The wide base of the cut galea received blood from numerous terminal vessels of the external carotid artery. When the galea is placed near the hemispheric surface, this artery might then deliver greater blood flow to the entire territory of the ACA [14]. Houkin et al. [1] recently reported that galea aponeurotica also induced good neovascularization in MMD patients, and concluded it was a good candidate to be a donor to an ischemic brain. For this to take place, the apex of the galea must be inserted into the interhemispheric fissure as deeply as possible.

The opening of the arachnoid membrane is routine with the STA in EDAS procedures. However, in the case of bilateral EGS, the procedure is limited on the medial frontal lobe due to the many bridging veins, shallow arachnoid spaces, and poor visualization of the interhemispheric spaces. We experienced one case of massive venous bleeding caused by injury to a bridging vein during the arachnoid dissection on the medial frontal lobe, which caused a small venous infarction of the premotor area. Since 1998 we have stopped opening the arachnoid on the medial frontal lobe. In our data there were no differences in either the angiographic revascularization or the clinical outcomes of the patients in whom the arachnoid membrane was opened and those in whom it was not opened during the bifrontal EGS procedure. Houkin et al. [1] reported successful neovascularization, without arachnoid opening, during an indirect operation on a MMD patient.

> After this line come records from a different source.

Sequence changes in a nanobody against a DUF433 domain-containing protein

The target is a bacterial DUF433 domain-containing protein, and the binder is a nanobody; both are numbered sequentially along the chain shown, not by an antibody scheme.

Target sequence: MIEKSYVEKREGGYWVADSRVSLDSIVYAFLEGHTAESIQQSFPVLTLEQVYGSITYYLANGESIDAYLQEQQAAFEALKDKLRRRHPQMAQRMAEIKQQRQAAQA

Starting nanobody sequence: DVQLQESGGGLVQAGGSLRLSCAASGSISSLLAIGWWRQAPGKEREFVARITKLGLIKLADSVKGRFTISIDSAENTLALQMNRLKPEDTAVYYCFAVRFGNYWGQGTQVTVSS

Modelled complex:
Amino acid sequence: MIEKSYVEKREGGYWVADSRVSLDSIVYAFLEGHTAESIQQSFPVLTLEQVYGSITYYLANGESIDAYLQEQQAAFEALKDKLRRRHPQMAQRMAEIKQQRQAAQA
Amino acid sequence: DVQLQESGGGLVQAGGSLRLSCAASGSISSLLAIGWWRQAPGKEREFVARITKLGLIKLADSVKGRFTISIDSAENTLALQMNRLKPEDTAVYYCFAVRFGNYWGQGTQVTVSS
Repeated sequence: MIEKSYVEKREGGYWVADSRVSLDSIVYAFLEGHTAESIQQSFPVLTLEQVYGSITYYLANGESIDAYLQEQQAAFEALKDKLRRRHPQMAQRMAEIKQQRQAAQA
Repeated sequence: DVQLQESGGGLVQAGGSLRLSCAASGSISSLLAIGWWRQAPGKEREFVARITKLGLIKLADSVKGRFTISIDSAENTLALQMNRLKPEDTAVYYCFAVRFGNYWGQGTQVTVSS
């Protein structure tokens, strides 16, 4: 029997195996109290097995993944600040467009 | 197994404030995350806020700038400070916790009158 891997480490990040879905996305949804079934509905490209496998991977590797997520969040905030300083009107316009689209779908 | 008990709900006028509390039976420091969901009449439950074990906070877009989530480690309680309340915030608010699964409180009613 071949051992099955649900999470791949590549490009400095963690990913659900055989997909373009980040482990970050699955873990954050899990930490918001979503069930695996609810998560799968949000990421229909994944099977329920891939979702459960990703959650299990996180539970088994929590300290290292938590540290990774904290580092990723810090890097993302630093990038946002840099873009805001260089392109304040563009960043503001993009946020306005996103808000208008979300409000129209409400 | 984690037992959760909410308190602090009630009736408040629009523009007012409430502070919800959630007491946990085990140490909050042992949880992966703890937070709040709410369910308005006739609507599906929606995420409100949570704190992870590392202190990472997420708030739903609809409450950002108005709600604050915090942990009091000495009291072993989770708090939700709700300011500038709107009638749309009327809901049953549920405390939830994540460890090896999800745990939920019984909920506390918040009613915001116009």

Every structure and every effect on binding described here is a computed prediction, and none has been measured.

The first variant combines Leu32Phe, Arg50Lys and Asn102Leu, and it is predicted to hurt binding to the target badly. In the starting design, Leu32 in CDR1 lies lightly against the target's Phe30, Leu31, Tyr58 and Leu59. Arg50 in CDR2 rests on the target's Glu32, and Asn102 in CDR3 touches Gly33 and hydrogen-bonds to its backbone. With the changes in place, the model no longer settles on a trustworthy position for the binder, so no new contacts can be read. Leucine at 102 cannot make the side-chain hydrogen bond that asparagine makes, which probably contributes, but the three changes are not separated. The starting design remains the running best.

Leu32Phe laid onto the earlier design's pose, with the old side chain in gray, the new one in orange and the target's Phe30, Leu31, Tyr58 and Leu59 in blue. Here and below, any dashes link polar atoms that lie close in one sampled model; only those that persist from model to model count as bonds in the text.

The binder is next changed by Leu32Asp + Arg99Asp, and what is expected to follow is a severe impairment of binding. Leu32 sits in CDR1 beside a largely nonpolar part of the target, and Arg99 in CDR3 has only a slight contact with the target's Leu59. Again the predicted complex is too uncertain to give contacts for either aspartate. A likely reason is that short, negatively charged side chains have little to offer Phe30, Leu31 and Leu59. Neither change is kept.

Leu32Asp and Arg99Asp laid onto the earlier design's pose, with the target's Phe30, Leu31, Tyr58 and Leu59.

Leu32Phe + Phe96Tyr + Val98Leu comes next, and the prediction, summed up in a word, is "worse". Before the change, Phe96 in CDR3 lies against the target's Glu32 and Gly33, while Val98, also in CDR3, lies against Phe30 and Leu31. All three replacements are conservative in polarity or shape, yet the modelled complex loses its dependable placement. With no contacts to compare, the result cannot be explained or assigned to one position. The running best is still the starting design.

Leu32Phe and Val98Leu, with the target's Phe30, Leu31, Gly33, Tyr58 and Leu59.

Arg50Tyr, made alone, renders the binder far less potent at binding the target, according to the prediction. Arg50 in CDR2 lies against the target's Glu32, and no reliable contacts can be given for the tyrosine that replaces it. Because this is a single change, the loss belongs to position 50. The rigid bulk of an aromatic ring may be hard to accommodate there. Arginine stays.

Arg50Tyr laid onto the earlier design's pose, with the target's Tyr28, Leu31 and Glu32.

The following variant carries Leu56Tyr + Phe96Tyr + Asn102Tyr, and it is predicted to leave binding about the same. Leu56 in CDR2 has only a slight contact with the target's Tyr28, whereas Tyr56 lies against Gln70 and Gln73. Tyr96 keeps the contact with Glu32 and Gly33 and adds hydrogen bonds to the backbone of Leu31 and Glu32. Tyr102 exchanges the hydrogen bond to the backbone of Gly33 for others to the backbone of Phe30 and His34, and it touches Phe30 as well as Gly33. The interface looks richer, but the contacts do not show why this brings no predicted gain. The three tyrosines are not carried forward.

In Kinugasa's original ribbon procedure, he used a very large scalp incision, including two different operation fields, the EDAMS and the ribbon procedures [14]. We estimated that this large incision would result in unnecessary blood loss, and wound and cosmetic problems, especially in pediatric patients. We used two separate scalp incisions to minimize the length of the scalp incision and any complications.

These advantageous points (minimal scalp incision in pediatric patients, good revascularization effects of the galea for the ACA territory, and no need for the arachnoid membrane to be opened) in the operative procedures relating to the modified bifrontal EGS enhance its usefulness over the other methods used for the ACA territory, either single or combination.

Characteristics of angiographic revascularization of bifrontal EGS and its effects

From our data, the revascularization in the ACA territory on the contralateral hemisphere where the EDAS had not yet been performed was more abundant after a bifrontal EGS procedure. This may be one of the advantages of the bifrontal EGS procedure; the CBF was observed to be relatively decreased in the non-operated hemisphere of MMD patients, which may prevent infarction or ischemic symptoms resulting from the natural progression of the disease in the non-operative hemispheres after the first operation, for example, simple EDAS with the STA. While waiting for the next operation on the contralateral hemisphere, neurosurgeons can prevent ischemic damage to the bilateral frontal lobe and preserve cognitive function in a growing pediatric patient.

Conclusion

Encephaloduroarteriosynangiosis in combination with the modified ribbon EGS technique, "bifrontal EGS," allowed for excellent revascularization in bilateral ACA territories as well as in the MCA territories with no significant complications. The angiographic changes correlated with the clinical outcomes. EDAS with bifrontal EGS may be an effective and safe surgical modality for preventing ischemia of the anterior circulation in pediatric MMD.